-- Collection entries --
###
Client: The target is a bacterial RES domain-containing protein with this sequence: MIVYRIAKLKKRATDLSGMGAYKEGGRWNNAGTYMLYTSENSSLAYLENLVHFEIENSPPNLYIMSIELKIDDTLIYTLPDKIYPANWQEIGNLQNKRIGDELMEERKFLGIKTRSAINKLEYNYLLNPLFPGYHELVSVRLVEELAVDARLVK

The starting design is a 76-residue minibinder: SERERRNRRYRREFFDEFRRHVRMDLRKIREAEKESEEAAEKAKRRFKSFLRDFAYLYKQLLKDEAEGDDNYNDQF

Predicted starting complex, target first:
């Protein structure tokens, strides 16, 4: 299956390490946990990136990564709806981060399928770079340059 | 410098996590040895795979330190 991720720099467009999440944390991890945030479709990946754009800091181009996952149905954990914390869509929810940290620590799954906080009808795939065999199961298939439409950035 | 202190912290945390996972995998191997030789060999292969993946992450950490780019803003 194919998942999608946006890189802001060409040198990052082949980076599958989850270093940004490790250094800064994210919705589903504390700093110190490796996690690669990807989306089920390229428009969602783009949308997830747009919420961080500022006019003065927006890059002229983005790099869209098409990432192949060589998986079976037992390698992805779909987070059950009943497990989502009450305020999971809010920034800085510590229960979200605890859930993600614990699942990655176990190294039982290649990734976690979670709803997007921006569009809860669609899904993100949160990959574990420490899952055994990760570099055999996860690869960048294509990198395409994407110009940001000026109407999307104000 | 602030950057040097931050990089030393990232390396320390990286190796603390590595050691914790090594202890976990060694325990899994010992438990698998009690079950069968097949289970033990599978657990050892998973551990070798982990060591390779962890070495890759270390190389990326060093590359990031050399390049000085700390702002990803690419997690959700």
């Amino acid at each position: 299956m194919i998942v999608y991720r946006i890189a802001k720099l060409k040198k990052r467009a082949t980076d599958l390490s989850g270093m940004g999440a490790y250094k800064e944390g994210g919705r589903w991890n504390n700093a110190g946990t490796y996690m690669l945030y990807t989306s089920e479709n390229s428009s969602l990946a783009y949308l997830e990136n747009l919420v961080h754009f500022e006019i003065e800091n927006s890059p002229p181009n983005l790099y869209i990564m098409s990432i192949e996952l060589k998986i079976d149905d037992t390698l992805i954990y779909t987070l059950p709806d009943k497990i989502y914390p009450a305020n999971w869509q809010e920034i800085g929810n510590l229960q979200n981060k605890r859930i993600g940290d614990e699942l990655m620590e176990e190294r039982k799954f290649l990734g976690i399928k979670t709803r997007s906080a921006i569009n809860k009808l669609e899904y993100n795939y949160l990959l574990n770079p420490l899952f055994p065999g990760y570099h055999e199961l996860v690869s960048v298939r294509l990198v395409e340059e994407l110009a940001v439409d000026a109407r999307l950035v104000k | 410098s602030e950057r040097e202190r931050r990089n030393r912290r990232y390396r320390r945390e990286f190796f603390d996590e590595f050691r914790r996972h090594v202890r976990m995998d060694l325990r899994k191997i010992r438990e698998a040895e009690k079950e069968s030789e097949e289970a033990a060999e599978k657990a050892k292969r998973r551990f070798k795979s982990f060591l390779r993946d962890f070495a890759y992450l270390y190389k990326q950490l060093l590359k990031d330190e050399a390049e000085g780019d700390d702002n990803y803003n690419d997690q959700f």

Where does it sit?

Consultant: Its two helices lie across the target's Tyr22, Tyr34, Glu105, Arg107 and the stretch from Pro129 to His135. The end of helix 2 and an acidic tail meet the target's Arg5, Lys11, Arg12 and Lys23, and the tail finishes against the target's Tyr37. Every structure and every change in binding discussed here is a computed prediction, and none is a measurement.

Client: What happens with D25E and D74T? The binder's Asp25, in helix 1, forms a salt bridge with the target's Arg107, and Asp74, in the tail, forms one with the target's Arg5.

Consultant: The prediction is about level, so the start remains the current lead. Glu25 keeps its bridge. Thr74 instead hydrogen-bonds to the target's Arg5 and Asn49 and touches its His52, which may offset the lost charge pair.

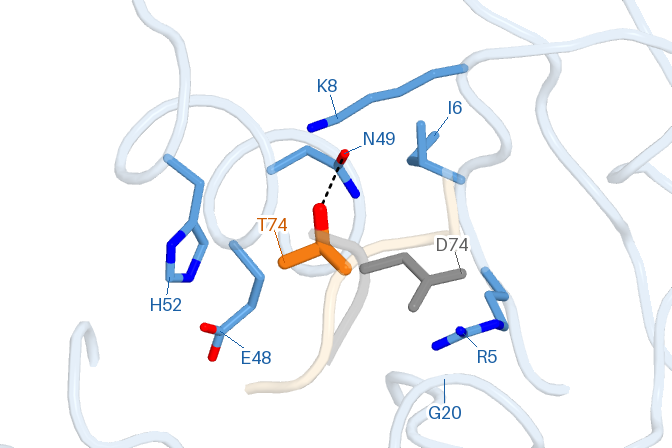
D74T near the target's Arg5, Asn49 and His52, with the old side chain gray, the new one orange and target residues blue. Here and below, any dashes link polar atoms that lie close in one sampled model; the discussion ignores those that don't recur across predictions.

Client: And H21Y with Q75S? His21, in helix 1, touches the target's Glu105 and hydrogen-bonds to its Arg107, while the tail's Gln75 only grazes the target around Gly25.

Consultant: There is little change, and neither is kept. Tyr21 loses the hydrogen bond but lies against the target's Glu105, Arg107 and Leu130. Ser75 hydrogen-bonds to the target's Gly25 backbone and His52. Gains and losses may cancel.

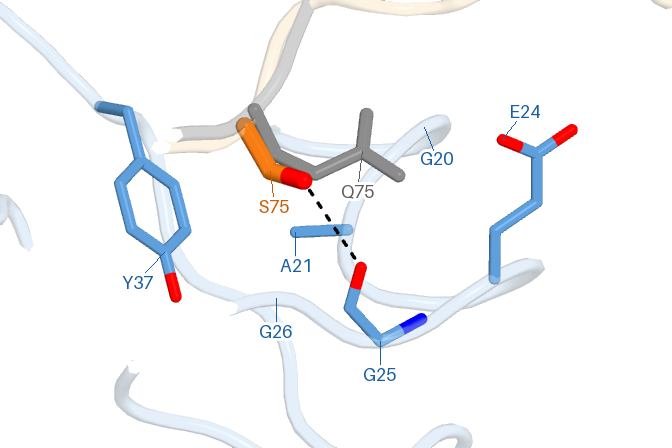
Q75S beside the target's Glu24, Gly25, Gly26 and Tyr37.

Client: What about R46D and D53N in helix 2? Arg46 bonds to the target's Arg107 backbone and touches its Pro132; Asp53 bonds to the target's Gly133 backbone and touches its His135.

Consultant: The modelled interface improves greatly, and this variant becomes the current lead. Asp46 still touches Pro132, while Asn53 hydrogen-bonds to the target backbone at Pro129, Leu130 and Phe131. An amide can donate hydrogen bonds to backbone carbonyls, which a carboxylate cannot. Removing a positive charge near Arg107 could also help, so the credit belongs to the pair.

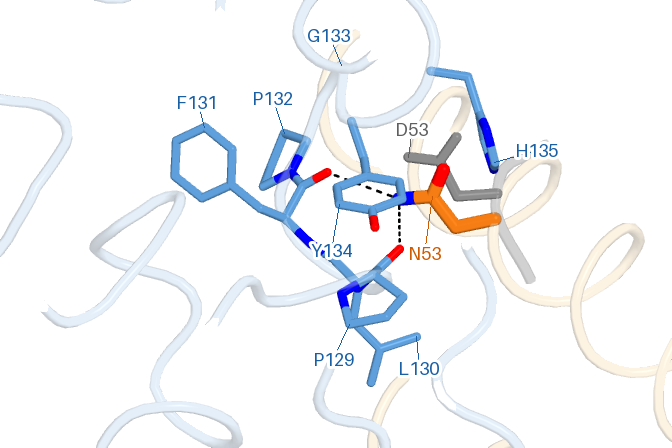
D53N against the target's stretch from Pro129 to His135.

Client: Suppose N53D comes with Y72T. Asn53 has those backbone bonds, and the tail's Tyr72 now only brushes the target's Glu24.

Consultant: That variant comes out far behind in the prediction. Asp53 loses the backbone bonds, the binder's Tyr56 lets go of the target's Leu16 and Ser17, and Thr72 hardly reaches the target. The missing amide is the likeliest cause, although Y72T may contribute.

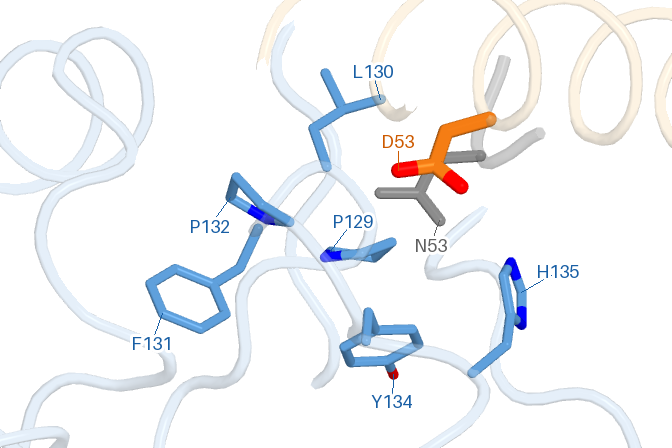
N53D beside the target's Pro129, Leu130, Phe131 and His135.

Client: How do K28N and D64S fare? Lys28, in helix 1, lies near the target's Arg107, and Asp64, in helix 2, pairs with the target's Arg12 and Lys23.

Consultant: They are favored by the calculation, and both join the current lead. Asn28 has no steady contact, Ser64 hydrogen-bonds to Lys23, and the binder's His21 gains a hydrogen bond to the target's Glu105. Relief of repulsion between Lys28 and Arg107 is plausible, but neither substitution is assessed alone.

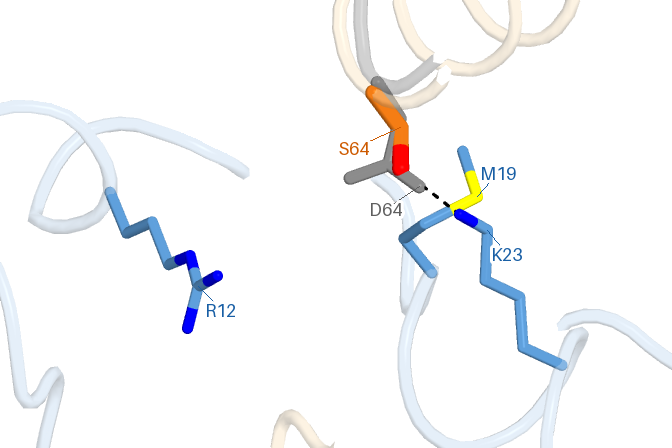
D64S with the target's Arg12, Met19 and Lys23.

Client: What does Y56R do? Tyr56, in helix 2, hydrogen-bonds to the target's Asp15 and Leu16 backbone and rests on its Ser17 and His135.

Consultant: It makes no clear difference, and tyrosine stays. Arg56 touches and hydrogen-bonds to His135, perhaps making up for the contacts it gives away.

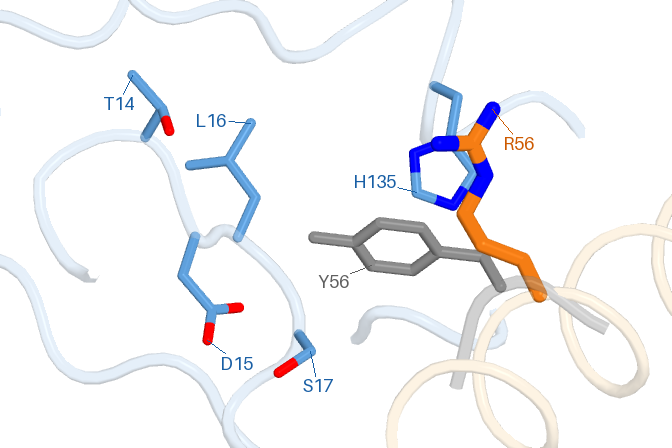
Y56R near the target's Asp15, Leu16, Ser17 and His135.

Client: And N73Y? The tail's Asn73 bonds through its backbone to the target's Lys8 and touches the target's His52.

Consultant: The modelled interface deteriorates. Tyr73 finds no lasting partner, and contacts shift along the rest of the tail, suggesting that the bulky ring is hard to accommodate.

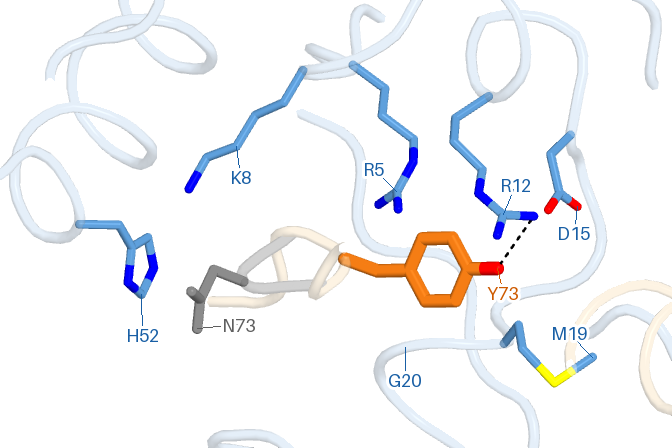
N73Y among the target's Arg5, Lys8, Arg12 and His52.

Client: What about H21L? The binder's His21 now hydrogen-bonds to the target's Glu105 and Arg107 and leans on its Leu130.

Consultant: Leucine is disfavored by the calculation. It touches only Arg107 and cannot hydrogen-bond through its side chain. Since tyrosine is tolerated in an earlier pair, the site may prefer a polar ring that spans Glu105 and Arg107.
###
-- How to complete this task --
Output all the records above exactly, but without their images.

-- The answer --
Client: The target is a bacterial RES domain-containing protein with this sequence: MIVYRIAKLKKRATDLSGMGAYKEGGRWNNAGTYMLYTSENSSLAYLENLVHFEIENSPPNLYIMSIELKIDDTLIYTLPDKIYPANWQEIGNLQNKRIGDELMEERKFLGIKTRSAINKLEYNYLLNPLFPGYHELVSVRLVEELAVDARLVK

The starting design is a 76-residue minibinder: SERERRNRRYRREFFDEFRRHVRMDLRKIREAEKESEEAAEKAKRRFKSFLRDFAYLYKQLLKDEAEGDDNYNDQF

Predicted starting complex, target first:
């Protein structure tokens, strides 16, 4: 299956390490946990990136990564709806981060399928770079340059 | 410098996590040895795979330190 991720720099467009999440944390991890945030479709990946754009800091181009996952149905954990914390869509929810940290620590799954906080009808795939065999199961298939439409950035 | 202190912290945390996972995998191997030789060999292969993946992450950490780019803003 194919998942999608946006890189802001060409040198990052082949980076599958989850270093940004490790250094800064994210919705589903504390700093110190490796996690690669990807989306089920390229428009969602783009949308997830747009919420961080500022006019003065927006890059002229983005790099869209098409990432192949060589998986079976037992390698992805779909987070059950009943497990989502009450305020999971809010920034800085510590229960979200605890859930993600614990699942990655176990190294039982290649990734976690979670709803997007921006569009809860669609899904993100949160990959574990420490899952055994990760570099055999996860690869960048294509990198395409994407110009940001000026109407999307104000 | 602030950057040097931050990089030393990232390396320390990286190796603390590595050691914790090594202890976990060694325990899994010992438990698998009690079950069968097949289970033990599978657990050892998973551990070798982990060591390779962890070495890759270390190389990326060093590359990031050399390049000085700390702002990803690419997690959700």
């Amino acid at each position: 299956m194919i998942v999608y991720r946006i890189a802001k720099l060409k040198k990052r467009a082949t980076d599958l390490s989850g270093m940004g999440a490790y250094k800064e944390g994210g919705r589903w991890n504390n700093a110190g946990t490796y996690m690669l945030y990807t989306s089920e479709n390229s428009s969602l990946a783009y949308l997830e990136n747009l919420v961080h754009f500022e006019i003065e800091n927006s890059p002229p181009n983005l790099y869209i990564m098409s990432i192949e996952l060589k998986i079976d149905d037992t390698l992805i954990y779909t987070l059950p709806d009943k497990i989502y914390p009450a305020n999971w869509q809010e920034i800085g929810n510590l229960q979200n981060k605890r859930i993600g940290d614990e699942l990655m620590e176990e190294r039982k799954f290649l990734g976690i399928k979670t709803r997007s906080a921006i569009n809860k009808l669609e899904y993100n795939y949160l990959l574990n770079p420490l899952f055994p065999g990760y570099h055999e199961l996860v690869s960048v298939r294509l990198v395409e340059e994407l110009a940001v439409d000026a109407r999307l950035v104000k | 410098s602030e950057r040097e202190r931050r990089n030393r912290r990232y390396r320390r945390e990286f190796f603390d996590e590595f050691r914790r996972h090594v202890r976990m995998d060694l325990r899994k191997i010992r438990e698998a040895e009690k079950e069968s030789e097949e289970a033990a060999e599978k657990a050892k292969r998973r551990f070798k795979s982990f060591l390779r993946d962890f070495a890759y992450l270390y190389k990326q950490l060093l590359k990031d330190e050399a390049e000085g780019d700390d702002n990803y803003n690419d997690q959700f």

Where does it sit?

Consultant: Its two helices lie across the target's Tyr22, Tyr34, Glu105, Arg107 and the stretch from Pro129 to His135. The end of helix 2 and an acidic tail meet the target's Arg5, Lys11, Arg12 and Lys23, and the tail finishes against the target's Tyr37. Every structure and every change in binding discussed here is a computed prediction, and none is a measurement.

Client: What happens with D25E and D74T? The binder's Asp25, in helix 1, forms a salt bridge with the target's Arg107, and Asp74, in the tail, forms one with the target's Arg5.

Consultant: The prediction is about level, so the start remains the current lead. Glu25 keeps its bridge. Thr74 instead hydrogen-bonds to the target's Arg5 and Asn49 and touches its His52, which may offset the lost charge pair.

D74T near the target's Arg5, Asn49 and His52, with the old side chain gray, the new one orange and target residues blue. Here and below, any dashes link polar atoms that lie close in one sampled model; the discussion ignores those that don't recur across predictions.

Client: And H21Y with Q75S? His21, in helix 1, touches the target's Glu105 and hydrogen-bonds to its Arg107, while the tail's Gln75 only grazes the target around Gly25.

Consultant: There is little change, and neither is kept. Tyr21 loses the hydrogen bond but lies against the target's Glu105, Arg107 and Leu130. Ser75 hydrogen-bonds to the target's Gly25 backbone and His52. Gains and losses may cancel.

Q75S beside the target's Glu24, Gly25, Gly26 and Tyr37.

Client: What about R46D and D53N in helix 2? Arg46 bonds to the target's Arg107 backbone and touches its Pro132; Asp53 bonds to the target's Gly133 backbone and touches its His135.

Consultant: The modelled interface improves greatly, and this variant becomes the current lead. Asp46 still touches Pro132, while Asn53 hydrogen-bonds to the target backbone at Pro129, Leu130 and Phe131. An amide can donate hydrogen bonds to backbone carbonyls, which a carboxylate cannot. Removing a positive charge near Arg107 could also help, so the credit belongs to the pair.

D53N against the target's stretch from Pro129 to His135.

Client: Suppose N53D comes with Y72T. Asn53 has those backbone bonds, and the tail's Tyr72 now only brushes the target's Glu24.

Consultant: That variant comes out far behind in the prediction. Asp53 loses the backbone bonds, the binder's Tyr56 lets go of the target's Leu16 and Ser17, and Thr72 hardly reaches the target. The missing amide is the likeliest cause, although Y72T may contribute.

N53D beside the target's Pro129, Leu130, Phe131 and His135.

Client: How do K28N and D64S fare? Lys28, in helix 1, lies near the target's Arg107, and Asp64, in helix 2, pairs with the target's Arg12 and Lys23.

Consultant: They are favored by the calculation, and both join the current lead. Asn28 has no steady contact, Ser64 hydrogen-bonds to Lys23, and the binder's His21 gains a hydrogen bond to the target's Glu105. Relief of repulsion between Lys28 and Arg107 is plausible, but neither substitution is assessed alone.

D64S with the target's Arg12, Met19 and Lys23.

Client: What does Y56R do? Tyr56, in helix 2, hydrogen-bonds to the target's Asp15 and Leu16 backbone and rests on its Ser17 and His135.

Consultant: It makes no clear difference, and tyrosine stays. Arg56 touches and hydrogen-bonds to His135, perhaps making up for the contacts it gives away.

Y56R near the target's Asp15, Leu16, Ser17 and His135.

Client: And N73Y? The tail's Asn73 bonds through its backbone to the target's Lys8 and touches the target's His52.

Consultant: The modelled interface deteriorates. Tyr73 finds no lasting partner, and contacts shift along the rest of the tail, suggesting that the bulky ring is hard to accommodate.

N73Y among the target's Arg5, Lys8, Arg12 and His52.

Client: What about H21L? The binder's His21 now hydrogen-bonds to the target's Glu105 and Arg107 and leans on its Leu130.

Consultant: Leucine is disfavored by the calculation. It touches only Arg107 and cannot hydrogen-bond through its side chain. Since tyrosine is tolerated in an earlier pair, the site may prefer a polar ring that spans Glu105 and Arg107.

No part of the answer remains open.